--- START ---

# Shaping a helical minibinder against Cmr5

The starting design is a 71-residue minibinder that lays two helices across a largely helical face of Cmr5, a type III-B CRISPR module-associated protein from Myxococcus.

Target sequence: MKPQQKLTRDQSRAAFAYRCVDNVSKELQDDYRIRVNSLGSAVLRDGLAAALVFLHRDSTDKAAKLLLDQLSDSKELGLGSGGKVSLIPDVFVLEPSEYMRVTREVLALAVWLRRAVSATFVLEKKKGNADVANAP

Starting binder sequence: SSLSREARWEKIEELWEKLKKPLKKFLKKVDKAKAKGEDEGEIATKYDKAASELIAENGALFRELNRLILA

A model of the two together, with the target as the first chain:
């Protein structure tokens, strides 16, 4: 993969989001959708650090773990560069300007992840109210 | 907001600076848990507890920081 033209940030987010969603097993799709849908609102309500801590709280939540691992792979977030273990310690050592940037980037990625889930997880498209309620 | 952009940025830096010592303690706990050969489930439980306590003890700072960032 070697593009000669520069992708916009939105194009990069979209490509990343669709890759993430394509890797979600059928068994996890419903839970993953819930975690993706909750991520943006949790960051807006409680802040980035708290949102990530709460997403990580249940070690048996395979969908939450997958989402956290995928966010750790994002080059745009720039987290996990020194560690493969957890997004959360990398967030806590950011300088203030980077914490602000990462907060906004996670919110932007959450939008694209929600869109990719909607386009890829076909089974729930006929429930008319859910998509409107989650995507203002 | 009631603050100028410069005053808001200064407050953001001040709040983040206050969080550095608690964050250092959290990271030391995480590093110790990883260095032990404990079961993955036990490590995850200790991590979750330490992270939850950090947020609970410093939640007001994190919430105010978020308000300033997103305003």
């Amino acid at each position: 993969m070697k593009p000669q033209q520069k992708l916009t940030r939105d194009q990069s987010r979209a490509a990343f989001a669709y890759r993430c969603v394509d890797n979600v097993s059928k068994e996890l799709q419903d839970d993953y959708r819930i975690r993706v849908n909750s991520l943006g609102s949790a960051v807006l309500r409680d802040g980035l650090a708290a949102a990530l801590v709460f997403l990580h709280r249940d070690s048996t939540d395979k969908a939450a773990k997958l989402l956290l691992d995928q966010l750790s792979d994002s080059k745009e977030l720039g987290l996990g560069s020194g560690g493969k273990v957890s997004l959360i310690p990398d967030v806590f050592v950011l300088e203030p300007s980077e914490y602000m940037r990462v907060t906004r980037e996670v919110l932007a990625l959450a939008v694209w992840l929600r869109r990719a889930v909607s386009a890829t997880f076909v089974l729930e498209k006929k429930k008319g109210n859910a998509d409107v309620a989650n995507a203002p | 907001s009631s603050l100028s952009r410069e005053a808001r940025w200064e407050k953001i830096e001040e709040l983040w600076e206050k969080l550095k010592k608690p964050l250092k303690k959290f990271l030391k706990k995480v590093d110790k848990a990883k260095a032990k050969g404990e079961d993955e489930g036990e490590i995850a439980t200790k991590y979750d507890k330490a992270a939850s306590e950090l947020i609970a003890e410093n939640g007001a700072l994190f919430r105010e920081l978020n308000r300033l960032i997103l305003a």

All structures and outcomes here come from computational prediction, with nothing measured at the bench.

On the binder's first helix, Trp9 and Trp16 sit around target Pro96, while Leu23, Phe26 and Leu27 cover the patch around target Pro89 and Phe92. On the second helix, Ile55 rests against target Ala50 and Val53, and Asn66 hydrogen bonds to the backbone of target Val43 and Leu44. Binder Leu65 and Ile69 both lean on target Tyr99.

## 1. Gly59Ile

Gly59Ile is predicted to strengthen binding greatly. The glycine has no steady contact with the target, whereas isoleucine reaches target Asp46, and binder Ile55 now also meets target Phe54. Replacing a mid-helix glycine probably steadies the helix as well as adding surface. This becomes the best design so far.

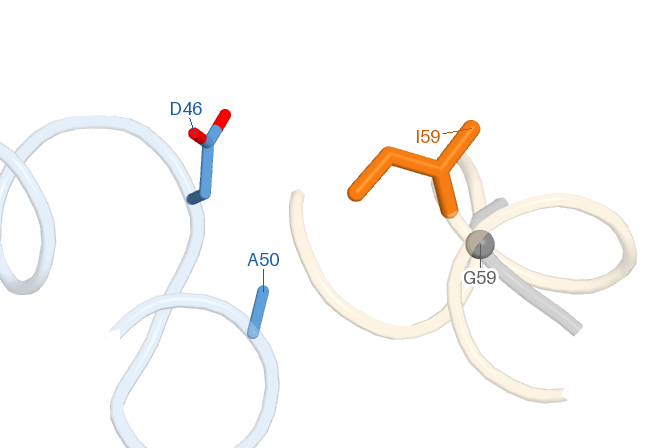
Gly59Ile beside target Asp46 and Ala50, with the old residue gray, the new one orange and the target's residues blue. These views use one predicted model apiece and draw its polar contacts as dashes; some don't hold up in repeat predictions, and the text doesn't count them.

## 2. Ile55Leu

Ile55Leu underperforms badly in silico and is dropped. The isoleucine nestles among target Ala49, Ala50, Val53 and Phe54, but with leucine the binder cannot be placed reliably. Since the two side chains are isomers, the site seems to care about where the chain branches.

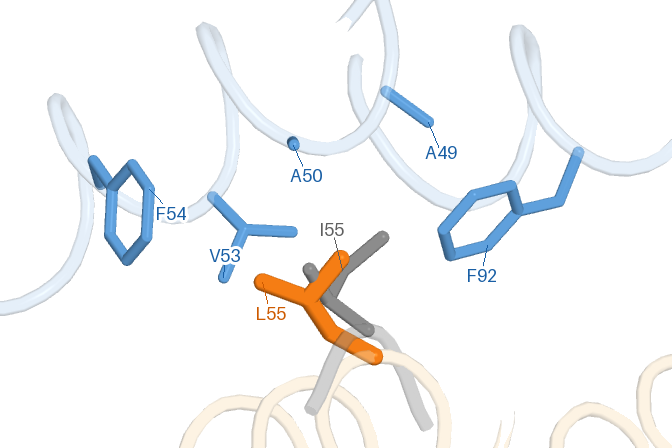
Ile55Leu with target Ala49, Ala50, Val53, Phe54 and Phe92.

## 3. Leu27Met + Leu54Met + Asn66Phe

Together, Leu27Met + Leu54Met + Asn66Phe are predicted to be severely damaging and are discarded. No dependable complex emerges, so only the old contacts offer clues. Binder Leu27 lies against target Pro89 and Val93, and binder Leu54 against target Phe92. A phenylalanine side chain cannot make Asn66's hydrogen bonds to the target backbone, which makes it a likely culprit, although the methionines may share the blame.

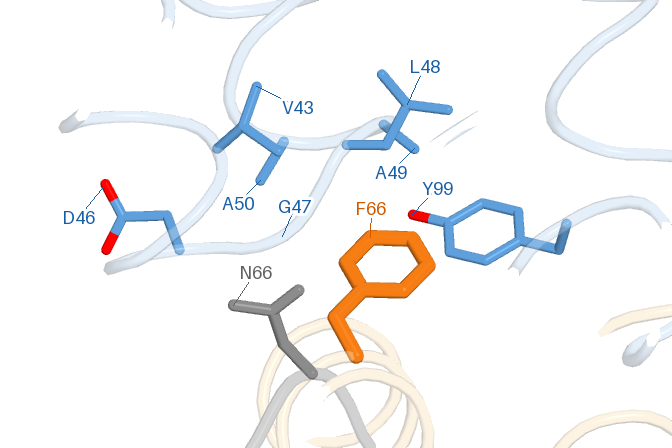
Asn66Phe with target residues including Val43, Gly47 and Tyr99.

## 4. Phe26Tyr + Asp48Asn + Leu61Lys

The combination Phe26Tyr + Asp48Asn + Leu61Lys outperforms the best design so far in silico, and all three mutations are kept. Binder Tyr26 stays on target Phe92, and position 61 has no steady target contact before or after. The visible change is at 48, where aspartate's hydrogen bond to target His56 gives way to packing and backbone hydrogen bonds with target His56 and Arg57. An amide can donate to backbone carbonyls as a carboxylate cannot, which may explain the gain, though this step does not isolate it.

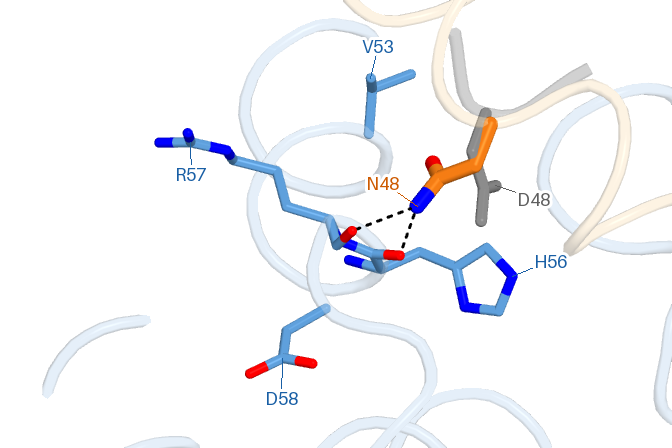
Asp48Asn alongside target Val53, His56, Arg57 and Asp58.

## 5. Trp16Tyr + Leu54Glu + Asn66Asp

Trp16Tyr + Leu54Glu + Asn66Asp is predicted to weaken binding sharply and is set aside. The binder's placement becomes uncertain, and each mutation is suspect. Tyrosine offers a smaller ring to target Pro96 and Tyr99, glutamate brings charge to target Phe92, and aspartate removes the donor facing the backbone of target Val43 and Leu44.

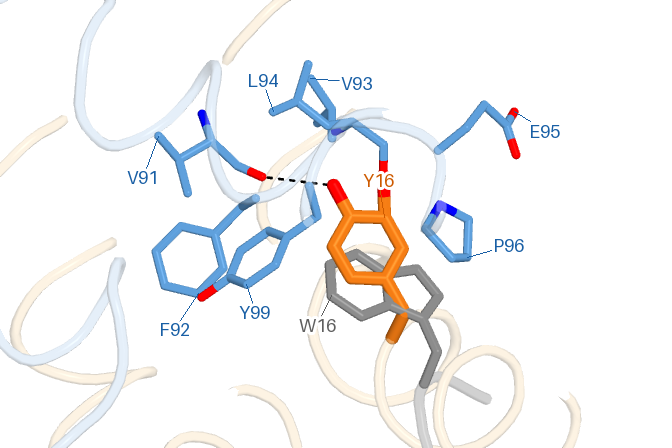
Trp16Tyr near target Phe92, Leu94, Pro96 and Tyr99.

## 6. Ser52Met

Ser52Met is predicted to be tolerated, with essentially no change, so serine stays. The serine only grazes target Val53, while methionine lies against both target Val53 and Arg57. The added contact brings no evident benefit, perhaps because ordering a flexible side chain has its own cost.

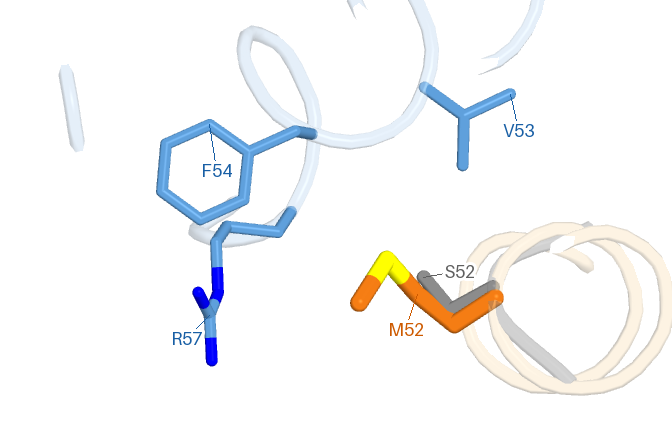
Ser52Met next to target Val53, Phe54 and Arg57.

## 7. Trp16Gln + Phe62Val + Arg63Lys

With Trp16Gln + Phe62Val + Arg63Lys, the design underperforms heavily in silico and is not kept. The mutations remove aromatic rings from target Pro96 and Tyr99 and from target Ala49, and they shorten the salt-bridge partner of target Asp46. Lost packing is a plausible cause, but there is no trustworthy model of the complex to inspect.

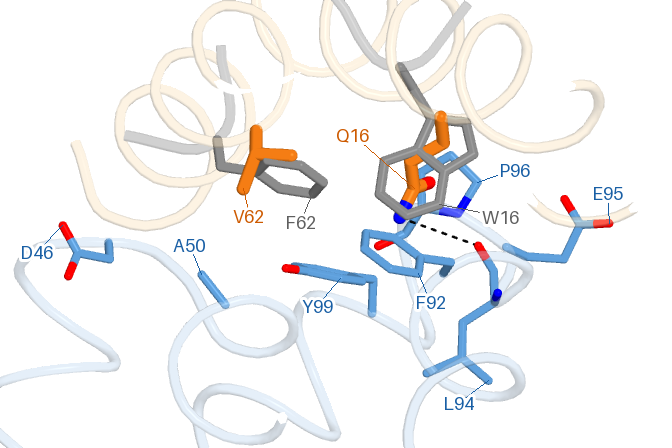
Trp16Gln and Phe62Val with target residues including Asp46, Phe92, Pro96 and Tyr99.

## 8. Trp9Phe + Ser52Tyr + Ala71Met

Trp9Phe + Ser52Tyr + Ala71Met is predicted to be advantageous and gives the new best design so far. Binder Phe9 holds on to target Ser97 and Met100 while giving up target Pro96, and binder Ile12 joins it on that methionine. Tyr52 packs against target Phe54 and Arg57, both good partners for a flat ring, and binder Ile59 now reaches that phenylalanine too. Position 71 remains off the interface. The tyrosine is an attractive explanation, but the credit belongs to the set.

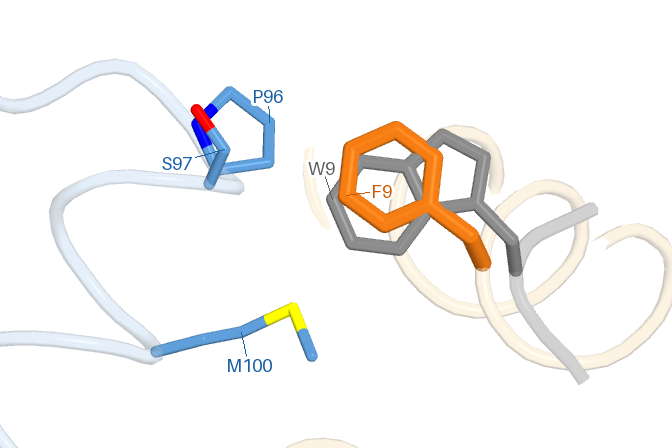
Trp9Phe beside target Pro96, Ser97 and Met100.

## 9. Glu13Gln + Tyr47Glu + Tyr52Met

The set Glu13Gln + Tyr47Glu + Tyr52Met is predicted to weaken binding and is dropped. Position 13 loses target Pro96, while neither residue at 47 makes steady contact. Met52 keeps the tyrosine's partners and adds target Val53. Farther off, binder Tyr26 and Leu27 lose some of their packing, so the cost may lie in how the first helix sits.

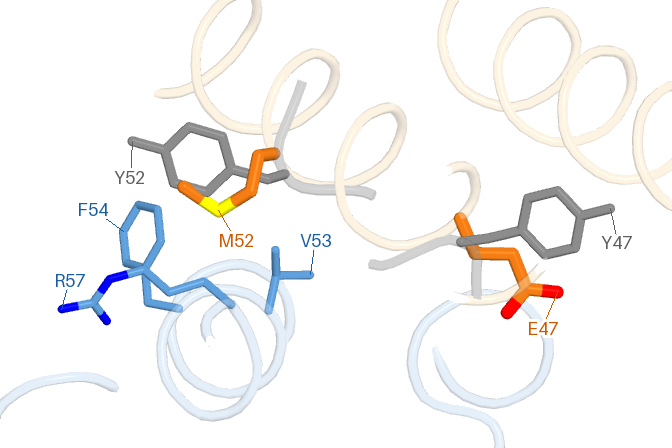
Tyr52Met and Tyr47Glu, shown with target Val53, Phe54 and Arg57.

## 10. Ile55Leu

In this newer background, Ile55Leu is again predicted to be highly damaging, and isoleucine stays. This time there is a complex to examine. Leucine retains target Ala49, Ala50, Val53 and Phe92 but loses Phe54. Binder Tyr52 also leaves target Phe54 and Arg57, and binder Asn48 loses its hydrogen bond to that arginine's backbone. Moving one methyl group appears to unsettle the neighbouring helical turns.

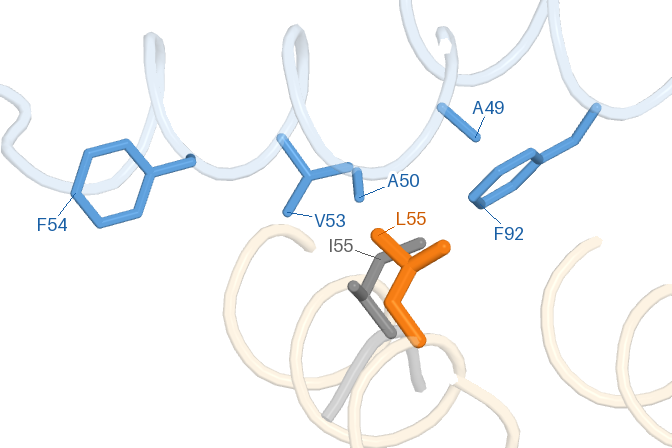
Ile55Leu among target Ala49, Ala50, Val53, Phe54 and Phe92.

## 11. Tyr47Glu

--- END ---

Repeat the material exactly. Begin with its first line and end with the line that has "A model of the".

# Shaping a helical minibinder against Cmr5

The starting design is a 71-residue minibinder that lays two helices across a largely helical face of Cmr5, a type III-B CRISPR module-associated protein from Myxococcus.

Target sequence: MKPQQKLTRDQSRAAFAYRCVDNVSKELQDDYRIRVNSLGSAVLRDGLAAALVFLHRDSTDKAAKLLLDQLSDSKELGLGSGGKVSLIPDVFVLEPSEYMRVTREVLALAVWLRRAVSATFVLEKKKGNADVANAP

Starting binder sequence: SSLSREARWEKIEELWEKLKKPLKKFLKKVDKAKAKGEDEGEIATKYDKAASELIAENGALFRELNRLILA

A model of the two together, with the target as the first chain:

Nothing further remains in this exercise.